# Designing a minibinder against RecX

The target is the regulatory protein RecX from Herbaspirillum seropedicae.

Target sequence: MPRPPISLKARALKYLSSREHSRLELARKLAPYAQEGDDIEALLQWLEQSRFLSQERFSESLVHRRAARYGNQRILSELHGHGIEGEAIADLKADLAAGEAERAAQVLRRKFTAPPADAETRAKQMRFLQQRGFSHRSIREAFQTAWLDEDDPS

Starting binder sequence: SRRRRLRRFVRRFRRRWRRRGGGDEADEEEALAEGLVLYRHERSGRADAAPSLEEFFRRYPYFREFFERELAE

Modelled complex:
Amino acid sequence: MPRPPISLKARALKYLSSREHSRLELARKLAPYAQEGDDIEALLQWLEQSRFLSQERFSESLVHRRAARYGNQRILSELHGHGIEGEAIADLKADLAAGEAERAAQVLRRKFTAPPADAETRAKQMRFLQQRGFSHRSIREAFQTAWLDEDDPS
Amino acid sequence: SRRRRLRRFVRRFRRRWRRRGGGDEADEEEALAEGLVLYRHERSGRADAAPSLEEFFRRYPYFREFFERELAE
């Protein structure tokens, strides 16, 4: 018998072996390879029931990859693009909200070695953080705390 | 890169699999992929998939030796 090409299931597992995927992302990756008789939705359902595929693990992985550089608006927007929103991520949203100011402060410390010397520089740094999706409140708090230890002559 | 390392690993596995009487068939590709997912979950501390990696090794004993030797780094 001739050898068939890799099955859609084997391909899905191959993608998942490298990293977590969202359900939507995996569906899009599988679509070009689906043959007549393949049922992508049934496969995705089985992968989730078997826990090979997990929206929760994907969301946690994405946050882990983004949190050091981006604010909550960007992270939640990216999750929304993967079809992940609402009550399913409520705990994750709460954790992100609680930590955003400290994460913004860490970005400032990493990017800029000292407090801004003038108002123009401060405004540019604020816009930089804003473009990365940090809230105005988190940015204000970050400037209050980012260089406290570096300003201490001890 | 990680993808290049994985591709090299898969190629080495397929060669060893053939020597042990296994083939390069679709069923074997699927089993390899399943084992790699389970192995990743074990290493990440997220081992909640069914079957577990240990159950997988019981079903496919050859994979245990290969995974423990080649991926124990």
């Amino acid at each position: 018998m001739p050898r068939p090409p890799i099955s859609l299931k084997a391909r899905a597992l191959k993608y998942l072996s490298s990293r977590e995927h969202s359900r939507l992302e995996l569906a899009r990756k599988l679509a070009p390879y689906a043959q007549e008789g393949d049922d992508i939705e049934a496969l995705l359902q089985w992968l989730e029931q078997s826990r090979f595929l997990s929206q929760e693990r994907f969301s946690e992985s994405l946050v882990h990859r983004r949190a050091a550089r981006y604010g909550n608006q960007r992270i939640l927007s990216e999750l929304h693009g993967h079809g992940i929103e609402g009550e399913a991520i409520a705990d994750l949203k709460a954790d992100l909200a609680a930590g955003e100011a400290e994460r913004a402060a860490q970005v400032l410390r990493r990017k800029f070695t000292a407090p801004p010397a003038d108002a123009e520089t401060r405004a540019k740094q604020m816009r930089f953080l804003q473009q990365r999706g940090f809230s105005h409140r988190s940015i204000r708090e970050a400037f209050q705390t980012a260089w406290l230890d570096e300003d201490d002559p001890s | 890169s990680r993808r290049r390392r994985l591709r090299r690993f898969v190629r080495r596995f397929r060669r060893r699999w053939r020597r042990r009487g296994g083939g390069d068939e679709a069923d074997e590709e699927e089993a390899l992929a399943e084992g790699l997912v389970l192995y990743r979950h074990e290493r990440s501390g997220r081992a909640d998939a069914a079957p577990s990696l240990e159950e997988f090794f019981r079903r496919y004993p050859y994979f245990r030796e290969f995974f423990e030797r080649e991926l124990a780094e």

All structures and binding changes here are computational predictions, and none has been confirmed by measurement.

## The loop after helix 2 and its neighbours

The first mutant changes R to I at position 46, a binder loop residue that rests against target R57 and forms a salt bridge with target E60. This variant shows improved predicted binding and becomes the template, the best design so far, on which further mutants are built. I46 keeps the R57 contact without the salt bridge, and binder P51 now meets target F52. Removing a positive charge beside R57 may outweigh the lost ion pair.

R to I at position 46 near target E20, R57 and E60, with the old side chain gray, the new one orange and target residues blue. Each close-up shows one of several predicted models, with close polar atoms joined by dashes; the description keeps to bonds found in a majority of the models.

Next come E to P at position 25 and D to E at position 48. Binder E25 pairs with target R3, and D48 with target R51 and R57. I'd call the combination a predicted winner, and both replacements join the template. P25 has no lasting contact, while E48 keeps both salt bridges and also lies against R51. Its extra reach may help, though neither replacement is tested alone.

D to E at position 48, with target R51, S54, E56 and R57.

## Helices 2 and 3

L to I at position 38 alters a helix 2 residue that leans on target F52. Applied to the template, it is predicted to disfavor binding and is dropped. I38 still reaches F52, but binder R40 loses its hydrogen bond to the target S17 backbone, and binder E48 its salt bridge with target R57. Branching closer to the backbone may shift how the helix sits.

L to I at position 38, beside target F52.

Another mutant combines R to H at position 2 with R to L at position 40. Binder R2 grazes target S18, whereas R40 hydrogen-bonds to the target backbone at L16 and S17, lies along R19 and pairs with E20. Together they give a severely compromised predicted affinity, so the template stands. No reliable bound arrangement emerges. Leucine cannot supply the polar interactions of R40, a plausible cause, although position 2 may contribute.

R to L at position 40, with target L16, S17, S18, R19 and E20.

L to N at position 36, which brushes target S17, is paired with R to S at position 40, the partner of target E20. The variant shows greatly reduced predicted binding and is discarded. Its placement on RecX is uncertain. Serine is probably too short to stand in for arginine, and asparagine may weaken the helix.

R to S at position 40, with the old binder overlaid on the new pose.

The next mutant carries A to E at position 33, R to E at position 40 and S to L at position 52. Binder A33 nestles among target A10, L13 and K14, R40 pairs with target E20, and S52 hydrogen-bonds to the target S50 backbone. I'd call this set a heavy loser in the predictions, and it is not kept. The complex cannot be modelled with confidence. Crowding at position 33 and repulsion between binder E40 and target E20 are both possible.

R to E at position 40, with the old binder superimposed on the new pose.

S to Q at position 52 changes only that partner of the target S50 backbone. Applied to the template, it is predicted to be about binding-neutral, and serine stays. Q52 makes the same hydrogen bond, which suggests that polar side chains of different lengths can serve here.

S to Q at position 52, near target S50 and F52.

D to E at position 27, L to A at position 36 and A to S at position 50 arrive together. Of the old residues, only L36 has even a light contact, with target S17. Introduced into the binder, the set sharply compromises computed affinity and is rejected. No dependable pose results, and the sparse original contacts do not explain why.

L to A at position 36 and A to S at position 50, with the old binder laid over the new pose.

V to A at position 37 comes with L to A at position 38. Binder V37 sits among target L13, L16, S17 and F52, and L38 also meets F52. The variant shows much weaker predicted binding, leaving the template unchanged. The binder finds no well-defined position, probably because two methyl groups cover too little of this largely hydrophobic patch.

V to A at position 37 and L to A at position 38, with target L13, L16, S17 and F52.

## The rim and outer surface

───

* What is being asked *
Copy out every line of the records that the string "variant" appears in.

* Task output *
The first mutant changes R to I at position 46, a binder loop residue that rests against target R57 and forms a salt bridge with target E60. This variant shows improved predicted binding and becomes the template, the best design so far, on which further mutants are built. I46 keeps the R57 contact without the salt bridge, and binder P51 now meets target F52. Removing a positive charge beside R57 may outweigh the lost ion pair.
L to N at position 36, which brushes target S17, is paired with R to S at position 40, the partner of target E20. The variant shows greatly reduced predicted binding and is discarded. Its placement on RecX is uncertain. Serine is probably too short to stand in for arginine, and asparagine may weaken the helix.
V to A at position 37 comes with L to A at position 38. Binder V37 sits among target L13, L16, S17 and F52, and L38 also meets F52. The variant shows much weaker predicted binding, leaving the template unchanged. The binder finds no well-defined position, probably because two methyl groups cover too little of this largely hydrophobic patch.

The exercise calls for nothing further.